• PROVIDED MATERIAL

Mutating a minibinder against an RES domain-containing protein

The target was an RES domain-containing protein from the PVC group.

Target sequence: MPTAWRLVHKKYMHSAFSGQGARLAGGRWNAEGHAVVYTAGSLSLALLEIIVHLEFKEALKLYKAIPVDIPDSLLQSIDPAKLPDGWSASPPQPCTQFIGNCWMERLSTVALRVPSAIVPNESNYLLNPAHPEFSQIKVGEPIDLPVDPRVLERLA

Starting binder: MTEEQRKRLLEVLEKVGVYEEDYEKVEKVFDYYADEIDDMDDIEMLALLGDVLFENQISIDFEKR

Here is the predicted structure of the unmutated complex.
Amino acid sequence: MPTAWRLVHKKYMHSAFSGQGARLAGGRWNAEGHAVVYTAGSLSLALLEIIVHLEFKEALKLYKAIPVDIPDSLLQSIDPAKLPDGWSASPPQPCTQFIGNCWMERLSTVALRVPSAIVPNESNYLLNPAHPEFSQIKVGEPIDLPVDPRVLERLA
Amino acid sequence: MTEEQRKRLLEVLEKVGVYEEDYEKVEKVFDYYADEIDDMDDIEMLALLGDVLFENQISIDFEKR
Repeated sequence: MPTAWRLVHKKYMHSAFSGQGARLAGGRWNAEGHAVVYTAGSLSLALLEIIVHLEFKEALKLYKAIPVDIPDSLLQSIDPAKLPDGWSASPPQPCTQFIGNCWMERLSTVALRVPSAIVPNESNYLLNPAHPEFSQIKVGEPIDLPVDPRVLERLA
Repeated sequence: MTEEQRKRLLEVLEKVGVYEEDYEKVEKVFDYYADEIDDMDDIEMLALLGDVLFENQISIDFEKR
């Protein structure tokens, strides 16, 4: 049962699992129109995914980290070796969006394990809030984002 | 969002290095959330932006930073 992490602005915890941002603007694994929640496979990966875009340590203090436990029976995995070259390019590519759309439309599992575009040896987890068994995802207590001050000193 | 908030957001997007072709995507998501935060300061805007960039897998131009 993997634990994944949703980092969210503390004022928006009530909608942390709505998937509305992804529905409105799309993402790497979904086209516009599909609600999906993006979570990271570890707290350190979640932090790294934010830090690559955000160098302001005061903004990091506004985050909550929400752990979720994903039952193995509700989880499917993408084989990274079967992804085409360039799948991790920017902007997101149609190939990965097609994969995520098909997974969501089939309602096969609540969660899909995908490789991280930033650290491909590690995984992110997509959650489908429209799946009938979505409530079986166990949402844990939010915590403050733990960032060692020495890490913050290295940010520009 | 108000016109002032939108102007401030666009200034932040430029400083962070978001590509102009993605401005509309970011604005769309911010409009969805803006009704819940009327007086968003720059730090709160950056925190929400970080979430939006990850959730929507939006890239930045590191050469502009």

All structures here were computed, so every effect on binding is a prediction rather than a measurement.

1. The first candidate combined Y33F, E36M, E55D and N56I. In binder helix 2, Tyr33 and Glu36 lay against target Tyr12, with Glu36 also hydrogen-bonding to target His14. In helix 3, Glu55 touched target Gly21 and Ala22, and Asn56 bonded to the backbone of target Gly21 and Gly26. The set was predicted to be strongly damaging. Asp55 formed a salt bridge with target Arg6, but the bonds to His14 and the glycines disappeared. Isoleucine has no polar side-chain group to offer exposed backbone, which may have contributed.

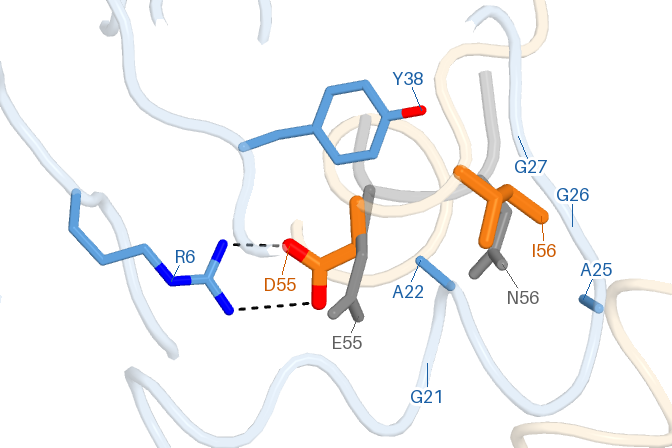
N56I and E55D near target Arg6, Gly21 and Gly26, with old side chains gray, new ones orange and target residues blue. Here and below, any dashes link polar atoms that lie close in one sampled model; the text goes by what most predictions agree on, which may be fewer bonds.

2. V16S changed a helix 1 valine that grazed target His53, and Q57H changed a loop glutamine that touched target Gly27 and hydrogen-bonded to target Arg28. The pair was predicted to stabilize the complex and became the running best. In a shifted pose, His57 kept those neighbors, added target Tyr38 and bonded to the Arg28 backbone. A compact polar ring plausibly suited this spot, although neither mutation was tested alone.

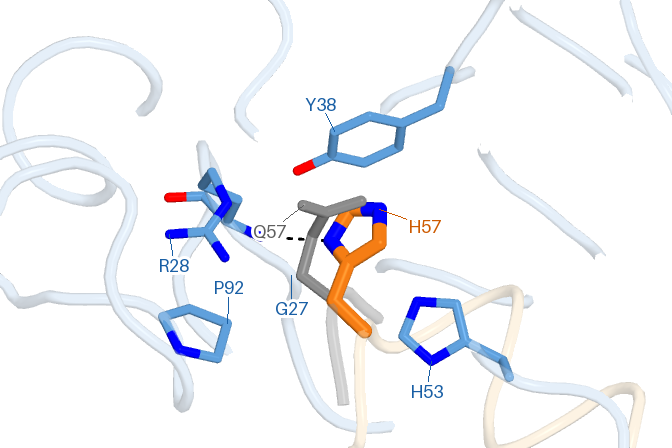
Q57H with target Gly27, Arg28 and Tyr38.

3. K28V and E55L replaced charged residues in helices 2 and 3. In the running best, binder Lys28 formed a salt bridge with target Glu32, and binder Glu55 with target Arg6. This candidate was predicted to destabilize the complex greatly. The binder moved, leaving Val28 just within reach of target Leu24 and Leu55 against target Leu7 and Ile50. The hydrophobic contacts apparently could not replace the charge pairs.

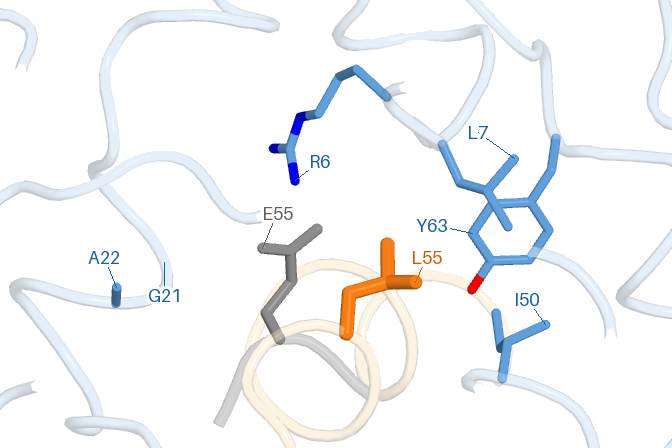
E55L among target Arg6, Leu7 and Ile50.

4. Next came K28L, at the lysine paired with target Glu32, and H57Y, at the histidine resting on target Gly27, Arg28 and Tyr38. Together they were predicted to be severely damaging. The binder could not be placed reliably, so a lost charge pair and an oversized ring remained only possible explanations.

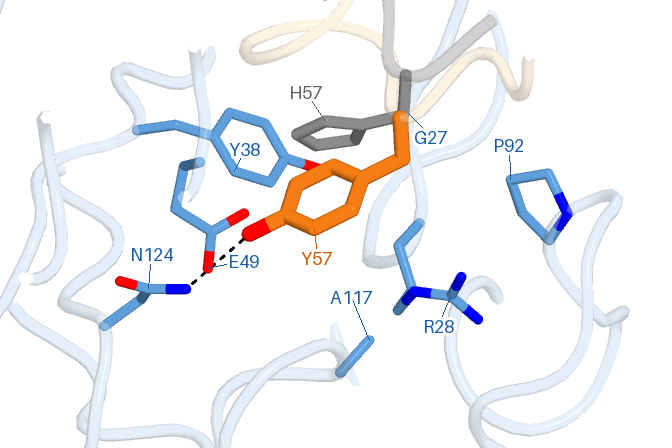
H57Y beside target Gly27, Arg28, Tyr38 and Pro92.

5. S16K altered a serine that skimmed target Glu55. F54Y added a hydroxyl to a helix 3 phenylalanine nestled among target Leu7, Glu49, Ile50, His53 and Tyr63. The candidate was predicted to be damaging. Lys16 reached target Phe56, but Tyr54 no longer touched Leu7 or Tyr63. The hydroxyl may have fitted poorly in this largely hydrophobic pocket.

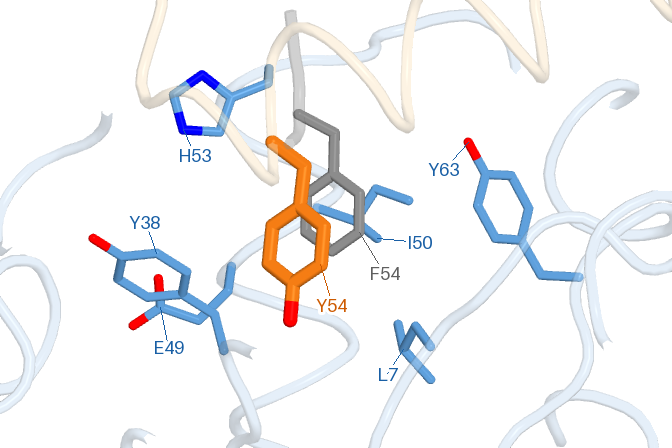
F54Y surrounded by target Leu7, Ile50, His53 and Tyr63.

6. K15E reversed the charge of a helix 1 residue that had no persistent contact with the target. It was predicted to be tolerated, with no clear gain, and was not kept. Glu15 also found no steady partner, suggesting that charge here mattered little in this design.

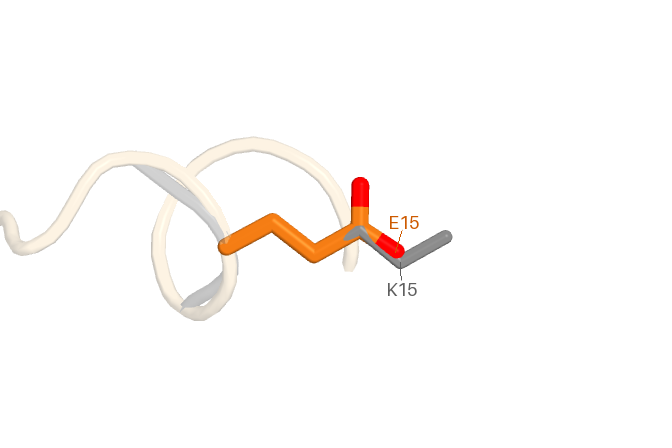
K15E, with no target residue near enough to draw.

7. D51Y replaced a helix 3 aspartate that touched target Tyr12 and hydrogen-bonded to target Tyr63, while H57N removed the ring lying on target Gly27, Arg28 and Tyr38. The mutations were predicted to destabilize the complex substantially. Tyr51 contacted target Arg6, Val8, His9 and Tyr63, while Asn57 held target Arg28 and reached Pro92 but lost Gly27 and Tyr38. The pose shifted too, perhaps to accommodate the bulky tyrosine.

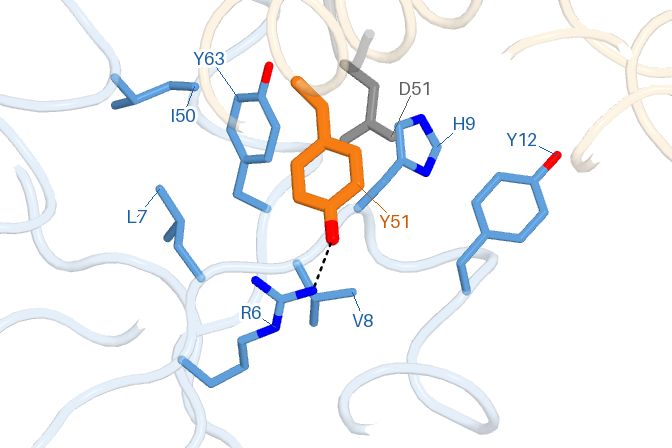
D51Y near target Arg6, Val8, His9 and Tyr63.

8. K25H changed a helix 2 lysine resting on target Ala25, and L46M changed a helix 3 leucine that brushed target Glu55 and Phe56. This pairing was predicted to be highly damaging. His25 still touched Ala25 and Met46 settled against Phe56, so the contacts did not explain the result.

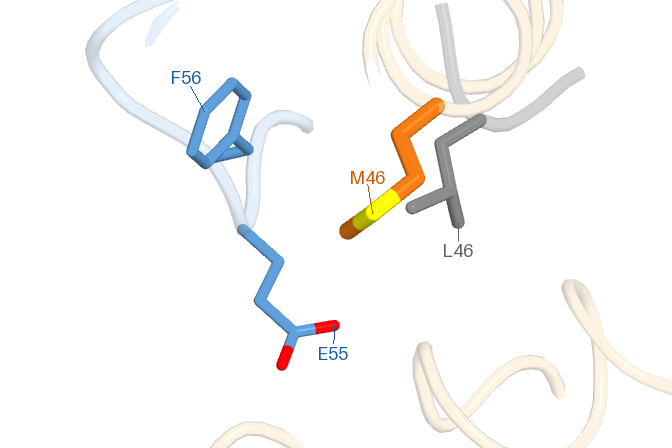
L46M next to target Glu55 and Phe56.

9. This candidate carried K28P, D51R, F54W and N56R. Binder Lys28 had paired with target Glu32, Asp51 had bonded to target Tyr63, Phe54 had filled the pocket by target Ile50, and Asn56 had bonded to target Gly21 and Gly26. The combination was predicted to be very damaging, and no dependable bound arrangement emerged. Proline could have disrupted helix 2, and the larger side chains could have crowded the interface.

• INSTRUCTIONS FOR THE TASK
Your answer should hold every line of the entries that contains the string "containing".

• ANSWER FOR THIS EXERCISE
Mutating a minibinder against an RES domain-containing protein
The target was an RES domain-containing protein from the PVC group.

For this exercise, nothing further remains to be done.